Although eight different headphone models were tested and these headphones are believed to be representative of commercially available portable headphones, the magnetic field strength of individual headphone models varies. Therefore, the applicability of these results to other headphones is uncertain. Nevertheless, the recommendations to keep all portable headphones at least 3 cm from implanted PMs and ICDs is supported by the study findings. Because continuous device monitoring via the programmer was not possible during headphone testing of some PM and ICD models, it is possible that this study underestimates the true incidence of interaction. Nevertheless, the study was designed to detect potentially meaningful clinical interactions. Although devices from each of the three major PM and ICD manufacturers were tested in this study, the majority of devices were from one manufacturer. However, no differences in the frequency of headphone-induced magnetic interference were observed among the different brands. In addition, 20 PM models and 13 ICD models were tested. Different devices may be more or less susceptible to magnetic interference from portable headphones. Testing included numerous “modern.” current-model devices, suggesting that the results of this study are applicable to most PM and ICD patients.

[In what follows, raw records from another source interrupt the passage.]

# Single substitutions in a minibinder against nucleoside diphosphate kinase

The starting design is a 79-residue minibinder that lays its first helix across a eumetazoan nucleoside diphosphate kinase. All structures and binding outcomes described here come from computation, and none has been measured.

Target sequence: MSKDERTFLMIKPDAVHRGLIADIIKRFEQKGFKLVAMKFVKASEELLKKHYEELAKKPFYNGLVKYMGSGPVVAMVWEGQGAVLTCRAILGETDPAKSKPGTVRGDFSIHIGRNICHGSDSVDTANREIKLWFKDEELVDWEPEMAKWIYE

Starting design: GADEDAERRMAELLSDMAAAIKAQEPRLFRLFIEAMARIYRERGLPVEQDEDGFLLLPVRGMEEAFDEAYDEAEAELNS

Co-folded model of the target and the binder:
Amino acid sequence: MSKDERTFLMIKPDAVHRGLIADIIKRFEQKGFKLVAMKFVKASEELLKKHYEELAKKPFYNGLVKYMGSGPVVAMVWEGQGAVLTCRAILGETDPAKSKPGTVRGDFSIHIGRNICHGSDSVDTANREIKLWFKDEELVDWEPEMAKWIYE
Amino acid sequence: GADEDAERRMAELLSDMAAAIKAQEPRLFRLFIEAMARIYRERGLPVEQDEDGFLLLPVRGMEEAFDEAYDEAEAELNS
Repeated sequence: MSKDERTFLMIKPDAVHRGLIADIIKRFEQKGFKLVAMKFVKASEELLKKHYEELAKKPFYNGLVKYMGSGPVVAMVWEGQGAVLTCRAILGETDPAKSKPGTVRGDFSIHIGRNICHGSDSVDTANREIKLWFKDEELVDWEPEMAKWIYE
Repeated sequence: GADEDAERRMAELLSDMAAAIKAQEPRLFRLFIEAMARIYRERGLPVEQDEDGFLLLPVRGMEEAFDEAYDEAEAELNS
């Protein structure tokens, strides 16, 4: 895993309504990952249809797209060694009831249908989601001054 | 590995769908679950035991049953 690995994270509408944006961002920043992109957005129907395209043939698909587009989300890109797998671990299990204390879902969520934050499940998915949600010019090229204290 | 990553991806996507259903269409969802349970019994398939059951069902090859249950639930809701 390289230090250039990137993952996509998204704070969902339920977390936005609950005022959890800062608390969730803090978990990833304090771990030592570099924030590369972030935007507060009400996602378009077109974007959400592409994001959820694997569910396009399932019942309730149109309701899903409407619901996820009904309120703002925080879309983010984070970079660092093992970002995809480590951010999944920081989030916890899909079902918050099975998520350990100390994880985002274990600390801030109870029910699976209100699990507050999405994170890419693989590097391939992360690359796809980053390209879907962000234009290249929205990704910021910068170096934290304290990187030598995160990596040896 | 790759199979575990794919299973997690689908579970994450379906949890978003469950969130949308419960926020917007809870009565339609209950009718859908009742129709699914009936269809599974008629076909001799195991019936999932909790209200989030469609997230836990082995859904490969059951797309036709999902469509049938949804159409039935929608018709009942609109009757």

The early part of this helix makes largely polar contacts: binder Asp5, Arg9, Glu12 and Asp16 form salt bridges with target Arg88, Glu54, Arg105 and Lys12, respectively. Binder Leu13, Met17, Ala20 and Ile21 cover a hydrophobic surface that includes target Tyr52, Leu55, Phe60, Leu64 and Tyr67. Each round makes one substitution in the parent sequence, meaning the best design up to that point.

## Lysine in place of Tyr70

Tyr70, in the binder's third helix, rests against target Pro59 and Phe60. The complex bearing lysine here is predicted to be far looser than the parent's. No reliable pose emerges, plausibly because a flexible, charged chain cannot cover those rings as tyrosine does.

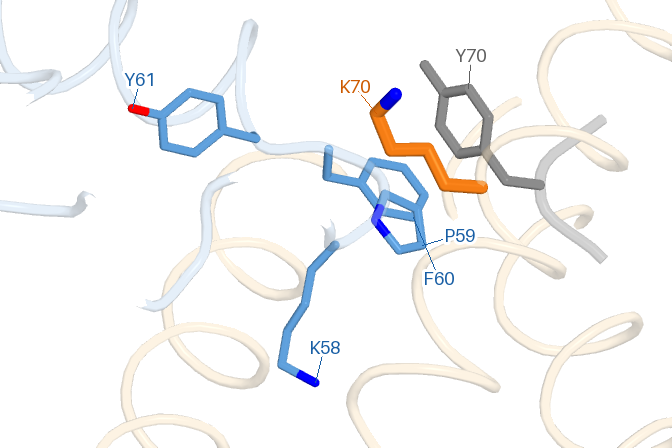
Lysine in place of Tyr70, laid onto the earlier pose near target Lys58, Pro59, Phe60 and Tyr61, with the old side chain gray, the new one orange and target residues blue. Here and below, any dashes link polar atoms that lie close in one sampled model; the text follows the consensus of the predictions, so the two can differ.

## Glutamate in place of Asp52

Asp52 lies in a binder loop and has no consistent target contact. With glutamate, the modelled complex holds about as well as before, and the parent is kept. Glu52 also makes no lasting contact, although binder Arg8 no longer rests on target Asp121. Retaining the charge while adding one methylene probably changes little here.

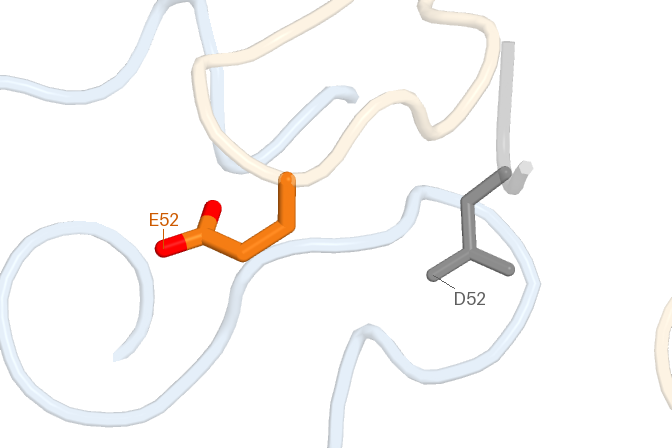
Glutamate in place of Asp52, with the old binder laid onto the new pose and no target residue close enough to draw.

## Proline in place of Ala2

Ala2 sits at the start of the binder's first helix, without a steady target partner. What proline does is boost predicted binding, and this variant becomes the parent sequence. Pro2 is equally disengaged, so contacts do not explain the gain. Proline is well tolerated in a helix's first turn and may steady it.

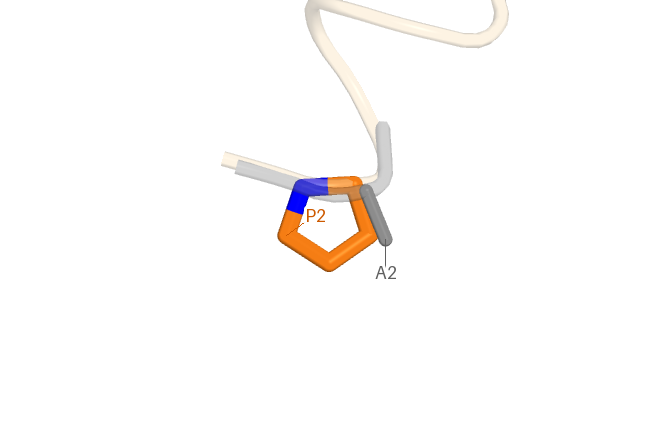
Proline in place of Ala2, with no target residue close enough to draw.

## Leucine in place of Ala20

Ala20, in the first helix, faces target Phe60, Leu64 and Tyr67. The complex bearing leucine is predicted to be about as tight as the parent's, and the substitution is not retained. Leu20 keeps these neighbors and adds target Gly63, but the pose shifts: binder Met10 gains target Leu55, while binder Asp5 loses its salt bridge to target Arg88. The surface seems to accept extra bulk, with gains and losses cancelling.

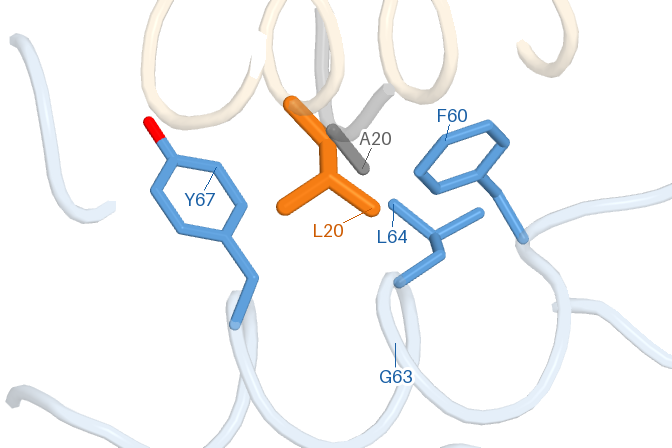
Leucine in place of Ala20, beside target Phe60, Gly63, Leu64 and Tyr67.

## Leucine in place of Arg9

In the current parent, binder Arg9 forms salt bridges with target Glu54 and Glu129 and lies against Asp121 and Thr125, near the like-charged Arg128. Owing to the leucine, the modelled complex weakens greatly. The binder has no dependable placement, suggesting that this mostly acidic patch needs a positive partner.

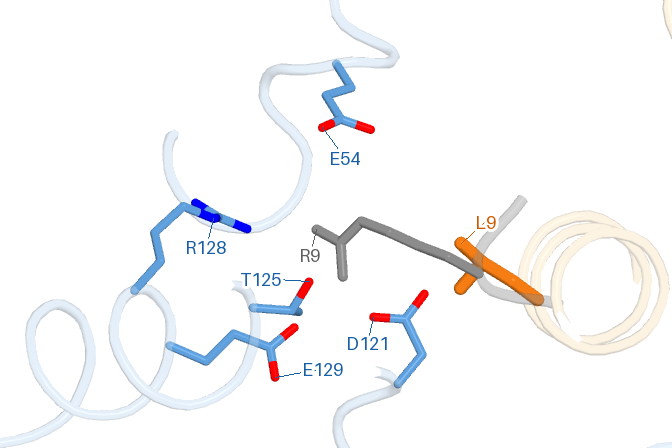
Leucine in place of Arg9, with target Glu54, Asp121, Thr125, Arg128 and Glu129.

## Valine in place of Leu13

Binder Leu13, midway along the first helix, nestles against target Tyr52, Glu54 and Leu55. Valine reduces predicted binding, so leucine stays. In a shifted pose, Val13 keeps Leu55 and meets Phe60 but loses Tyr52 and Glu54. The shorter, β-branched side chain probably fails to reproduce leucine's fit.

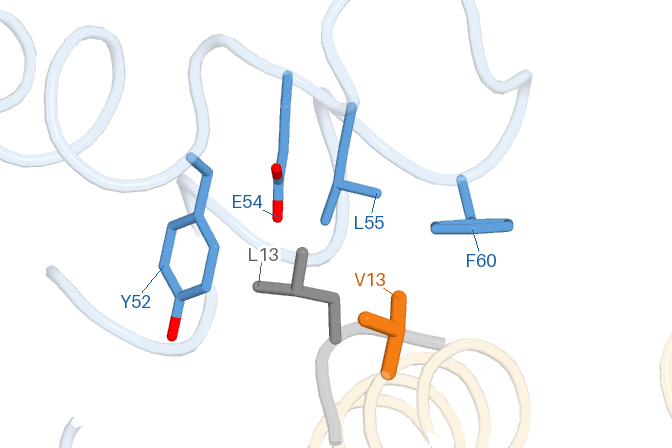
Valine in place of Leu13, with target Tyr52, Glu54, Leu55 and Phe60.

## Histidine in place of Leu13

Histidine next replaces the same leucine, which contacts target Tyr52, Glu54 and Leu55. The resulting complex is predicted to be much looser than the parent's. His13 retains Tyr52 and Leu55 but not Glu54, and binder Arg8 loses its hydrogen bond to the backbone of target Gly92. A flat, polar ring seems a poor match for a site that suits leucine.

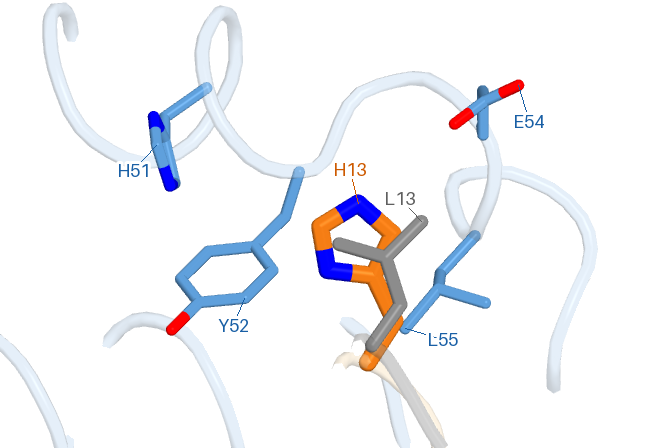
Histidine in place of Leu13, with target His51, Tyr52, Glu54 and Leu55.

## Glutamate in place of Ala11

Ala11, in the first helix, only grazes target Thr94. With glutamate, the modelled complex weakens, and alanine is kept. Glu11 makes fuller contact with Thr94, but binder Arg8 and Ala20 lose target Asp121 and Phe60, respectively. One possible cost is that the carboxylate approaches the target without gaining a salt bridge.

Clinically significant magnetic interference can occur when portable headphones are placed in close proximity to implanted PMs and ICDs. The majority of these interactions are typical magnet responses, and in most cases device function returns to normal upon removal of the headphones. In vitro measurements of headphone magnetic strength at 2 cm accurately predict headphone clinical interactions with implanted cardiac devices. Patients with an implanted PM or defibrillator should be advised to keep headphones at least 3 cm (∼1.2 inches) from their device.